§ Task statement: Beginning with the first line of the entries below, quote each line until you reach and include the line with "S52 in CDR2".

[[ Records to process, beginning ]]

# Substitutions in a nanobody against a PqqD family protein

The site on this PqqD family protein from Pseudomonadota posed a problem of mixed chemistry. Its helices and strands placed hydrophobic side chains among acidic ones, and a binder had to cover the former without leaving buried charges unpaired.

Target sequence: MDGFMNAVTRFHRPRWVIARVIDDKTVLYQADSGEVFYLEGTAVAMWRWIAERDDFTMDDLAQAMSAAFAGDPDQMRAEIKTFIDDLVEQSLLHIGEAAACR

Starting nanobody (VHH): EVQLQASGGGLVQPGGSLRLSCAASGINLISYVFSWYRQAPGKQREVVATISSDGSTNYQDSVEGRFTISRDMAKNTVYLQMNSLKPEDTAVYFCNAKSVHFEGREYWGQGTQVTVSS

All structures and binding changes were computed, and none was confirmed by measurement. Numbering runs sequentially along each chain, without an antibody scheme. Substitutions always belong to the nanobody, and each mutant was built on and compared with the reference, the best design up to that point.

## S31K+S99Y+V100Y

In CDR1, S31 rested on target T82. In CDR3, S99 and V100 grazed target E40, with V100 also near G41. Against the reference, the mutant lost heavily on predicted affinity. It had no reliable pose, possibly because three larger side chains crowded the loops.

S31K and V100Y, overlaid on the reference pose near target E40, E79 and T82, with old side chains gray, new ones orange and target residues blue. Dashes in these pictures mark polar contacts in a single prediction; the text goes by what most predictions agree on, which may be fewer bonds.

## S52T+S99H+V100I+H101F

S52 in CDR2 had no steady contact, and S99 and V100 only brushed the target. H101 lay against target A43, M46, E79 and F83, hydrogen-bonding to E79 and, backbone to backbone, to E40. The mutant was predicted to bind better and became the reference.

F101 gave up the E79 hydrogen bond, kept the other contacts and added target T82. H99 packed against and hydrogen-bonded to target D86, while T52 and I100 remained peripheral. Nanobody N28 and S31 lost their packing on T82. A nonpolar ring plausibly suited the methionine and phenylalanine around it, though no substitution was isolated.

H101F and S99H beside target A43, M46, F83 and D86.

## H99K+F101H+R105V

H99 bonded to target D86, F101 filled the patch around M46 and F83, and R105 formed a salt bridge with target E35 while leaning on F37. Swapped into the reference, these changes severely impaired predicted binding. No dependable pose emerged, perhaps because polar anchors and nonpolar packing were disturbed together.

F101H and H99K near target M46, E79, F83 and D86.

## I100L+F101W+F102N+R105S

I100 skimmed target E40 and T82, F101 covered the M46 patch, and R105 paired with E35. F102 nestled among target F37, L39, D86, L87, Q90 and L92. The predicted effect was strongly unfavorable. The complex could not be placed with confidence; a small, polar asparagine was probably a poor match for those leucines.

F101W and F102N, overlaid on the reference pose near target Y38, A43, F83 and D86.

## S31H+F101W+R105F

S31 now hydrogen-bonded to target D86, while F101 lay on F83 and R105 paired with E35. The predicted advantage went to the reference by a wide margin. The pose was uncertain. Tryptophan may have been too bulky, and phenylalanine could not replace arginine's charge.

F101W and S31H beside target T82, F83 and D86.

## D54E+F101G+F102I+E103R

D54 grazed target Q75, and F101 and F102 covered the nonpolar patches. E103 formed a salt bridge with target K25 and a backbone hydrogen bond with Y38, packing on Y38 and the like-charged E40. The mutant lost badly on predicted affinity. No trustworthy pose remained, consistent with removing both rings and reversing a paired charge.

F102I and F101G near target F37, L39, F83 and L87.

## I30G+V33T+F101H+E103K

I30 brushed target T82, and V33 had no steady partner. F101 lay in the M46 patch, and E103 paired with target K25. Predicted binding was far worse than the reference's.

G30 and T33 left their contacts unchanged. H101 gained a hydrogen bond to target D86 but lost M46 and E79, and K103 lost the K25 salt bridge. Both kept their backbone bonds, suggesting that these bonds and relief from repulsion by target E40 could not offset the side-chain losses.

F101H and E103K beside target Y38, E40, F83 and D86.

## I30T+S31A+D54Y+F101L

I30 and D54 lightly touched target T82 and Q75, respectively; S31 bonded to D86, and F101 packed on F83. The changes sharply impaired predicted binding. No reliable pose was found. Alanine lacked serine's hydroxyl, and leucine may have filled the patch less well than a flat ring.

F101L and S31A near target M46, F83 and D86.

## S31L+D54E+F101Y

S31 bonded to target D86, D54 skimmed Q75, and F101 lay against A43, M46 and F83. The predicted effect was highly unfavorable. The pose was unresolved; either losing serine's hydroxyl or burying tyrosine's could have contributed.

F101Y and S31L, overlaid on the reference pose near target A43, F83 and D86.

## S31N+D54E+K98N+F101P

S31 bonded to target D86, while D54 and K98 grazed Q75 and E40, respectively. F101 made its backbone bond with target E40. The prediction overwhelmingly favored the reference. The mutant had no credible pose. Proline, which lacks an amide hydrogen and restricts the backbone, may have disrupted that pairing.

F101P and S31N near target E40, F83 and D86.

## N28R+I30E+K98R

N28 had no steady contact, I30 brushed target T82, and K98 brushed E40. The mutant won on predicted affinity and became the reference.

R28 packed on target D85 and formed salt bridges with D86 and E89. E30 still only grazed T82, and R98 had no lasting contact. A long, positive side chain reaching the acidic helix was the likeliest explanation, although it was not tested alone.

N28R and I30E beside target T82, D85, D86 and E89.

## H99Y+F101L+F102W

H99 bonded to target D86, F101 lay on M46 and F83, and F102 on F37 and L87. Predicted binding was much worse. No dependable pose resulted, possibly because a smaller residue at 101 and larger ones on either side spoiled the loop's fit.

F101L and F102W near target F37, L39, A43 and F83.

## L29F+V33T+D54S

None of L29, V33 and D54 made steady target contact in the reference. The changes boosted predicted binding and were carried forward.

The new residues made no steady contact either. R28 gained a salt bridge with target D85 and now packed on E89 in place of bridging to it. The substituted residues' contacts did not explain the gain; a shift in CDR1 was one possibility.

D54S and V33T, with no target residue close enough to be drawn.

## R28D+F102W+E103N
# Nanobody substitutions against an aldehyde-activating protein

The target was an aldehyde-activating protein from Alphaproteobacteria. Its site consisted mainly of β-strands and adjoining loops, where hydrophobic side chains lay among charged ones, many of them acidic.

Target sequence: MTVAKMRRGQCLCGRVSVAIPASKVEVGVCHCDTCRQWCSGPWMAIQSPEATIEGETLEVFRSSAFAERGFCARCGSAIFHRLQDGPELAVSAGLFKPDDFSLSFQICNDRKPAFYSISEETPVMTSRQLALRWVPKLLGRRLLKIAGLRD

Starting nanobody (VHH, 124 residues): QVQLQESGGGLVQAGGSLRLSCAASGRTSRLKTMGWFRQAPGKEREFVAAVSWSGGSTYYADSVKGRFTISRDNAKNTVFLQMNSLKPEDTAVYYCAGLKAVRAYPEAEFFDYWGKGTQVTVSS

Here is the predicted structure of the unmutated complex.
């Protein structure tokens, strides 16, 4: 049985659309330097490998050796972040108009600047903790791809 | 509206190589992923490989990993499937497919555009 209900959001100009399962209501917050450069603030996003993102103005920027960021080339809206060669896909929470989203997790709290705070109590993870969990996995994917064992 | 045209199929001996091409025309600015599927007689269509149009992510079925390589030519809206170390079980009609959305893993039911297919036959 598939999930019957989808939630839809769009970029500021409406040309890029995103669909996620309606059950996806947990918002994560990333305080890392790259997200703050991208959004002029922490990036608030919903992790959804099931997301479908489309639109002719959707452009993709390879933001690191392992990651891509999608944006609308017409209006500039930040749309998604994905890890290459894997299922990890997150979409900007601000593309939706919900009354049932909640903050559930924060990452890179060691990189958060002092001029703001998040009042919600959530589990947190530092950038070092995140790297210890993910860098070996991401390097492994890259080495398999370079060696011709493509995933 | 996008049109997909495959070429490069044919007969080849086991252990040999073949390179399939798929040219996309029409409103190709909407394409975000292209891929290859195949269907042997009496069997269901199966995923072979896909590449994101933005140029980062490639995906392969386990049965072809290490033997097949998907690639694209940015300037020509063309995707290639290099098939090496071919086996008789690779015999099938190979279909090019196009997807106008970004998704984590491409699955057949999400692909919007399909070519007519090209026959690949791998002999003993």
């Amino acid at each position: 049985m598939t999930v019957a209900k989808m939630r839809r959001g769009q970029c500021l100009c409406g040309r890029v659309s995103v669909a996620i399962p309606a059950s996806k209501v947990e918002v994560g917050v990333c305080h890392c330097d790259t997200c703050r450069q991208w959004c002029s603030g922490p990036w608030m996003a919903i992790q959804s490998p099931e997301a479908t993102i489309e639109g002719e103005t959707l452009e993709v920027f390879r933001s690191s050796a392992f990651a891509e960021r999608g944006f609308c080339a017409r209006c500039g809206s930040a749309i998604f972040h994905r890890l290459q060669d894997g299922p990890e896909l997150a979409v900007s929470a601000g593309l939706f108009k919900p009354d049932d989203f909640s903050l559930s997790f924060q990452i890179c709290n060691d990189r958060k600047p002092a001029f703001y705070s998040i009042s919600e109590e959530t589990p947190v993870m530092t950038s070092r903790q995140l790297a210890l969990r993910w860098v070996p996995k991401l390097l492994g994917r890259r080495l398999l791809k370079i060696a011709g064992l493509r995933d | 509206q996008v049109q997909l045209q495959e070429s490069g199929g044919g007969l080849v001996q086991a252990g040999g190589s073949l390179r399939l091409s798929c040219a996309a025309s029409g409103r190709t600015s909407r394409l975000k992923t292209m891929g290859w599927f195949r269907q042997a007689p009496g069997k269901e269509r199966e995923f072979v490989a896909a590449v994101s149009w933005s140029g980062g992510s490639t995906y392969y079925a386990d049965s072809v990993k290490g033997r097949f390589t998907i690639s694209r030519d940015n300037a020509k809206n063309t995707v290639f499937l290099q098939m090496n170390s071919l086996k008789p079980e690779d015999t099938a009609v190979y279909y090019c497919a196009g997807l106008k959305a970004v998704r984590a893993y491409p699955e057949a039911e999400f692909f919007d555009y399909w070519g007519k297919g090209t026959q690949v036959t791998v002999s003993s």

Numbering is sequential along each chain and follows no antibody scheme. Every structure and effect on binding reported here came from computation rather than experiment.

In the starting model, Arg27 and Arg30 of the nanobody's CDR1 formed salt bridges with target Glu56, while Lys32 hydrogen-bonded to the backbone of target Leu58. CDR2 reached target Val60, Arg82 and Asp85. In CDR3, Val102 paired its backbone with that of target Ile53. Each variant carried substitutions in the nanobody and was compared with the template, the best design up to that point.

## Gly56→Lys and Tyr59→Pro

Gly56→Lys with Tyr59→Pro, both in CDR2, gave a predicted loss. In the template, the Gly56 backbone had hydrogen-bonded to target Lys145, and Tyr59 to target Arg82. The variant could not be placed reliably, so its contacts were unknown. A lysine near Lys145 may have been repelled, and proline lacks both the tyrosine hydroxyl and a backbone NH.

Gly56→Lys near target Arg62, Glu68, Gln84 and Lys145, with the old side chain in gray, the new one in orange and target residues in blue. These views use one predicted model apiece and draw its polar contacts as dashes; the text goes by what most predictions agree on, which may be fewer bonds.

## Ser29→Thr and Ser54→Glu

[[ Records to process, end ]]

§ Solution to the problem:
# Substitutions in a nanobody against a PqqD family protein

The site on this PqqD family protein from Pseudomonadota posed a problem of mixed chemistry. Its helices and strands placed hydrophobic side chains among acidic ones, and a binder had to cover the former without leaving buried charges unpaired.

Target sequence: MDGFMNAVTRFHRPRWVIARVIDDKTVLYQADSGEVFYLEGTAVAMWRWIAERDDFTMDDLAQAMSAAFAGDPDQMRAEIKTFIDDLVEQSLLHIGEAAACR

Starting nanobody (VHH): EVQLQASGGGLVQPGGSLRLSCAASGINLISYVFSWYRQAPGKQREVVATISSDGSTNYQDSVEGRFTISRDMAKNTVYLQMNSLKPEDTAVYFCNAKSVHFEGREYWGQGTQVTVSS

All structures and binding changes were computed, and none was confirmed by measurement. Numbering runs sequentially along each chain, without an antibody scheme. Substitutions always belong to the nanobody, and each mutant was built on and compared with the reference, the best design up to that point.

## S31K+S99Y+V100Y

In CDR1, S31 rested on target T82. In CDR3, S99 and V100 grazed target E40, with V100 also near G41. Against the reference, the mutant lost heavily on predicted affinity. It had no reliable pose, possibly because three larger side chains crowded the loops.

S31K and V100Y, overlaid on the reference pose near target E40, E79 and T82, with old side chains gray, new ones orange and target residues blue. Dashes in these pictures mark polar contacts in a single prediction; the text goes by what most predictions agree on, which may be fewer bonds.

## S52T+S99H+V100I+H101F

S52 in CDR2 had no steady contact, and S99 and V100 only brushed the target. H101 lay against target A43, M46, E79 and F83, hydrogen-bonding to E79 and, backbone to backbone, to E40. The mutant was predicted to bind better and became the reference.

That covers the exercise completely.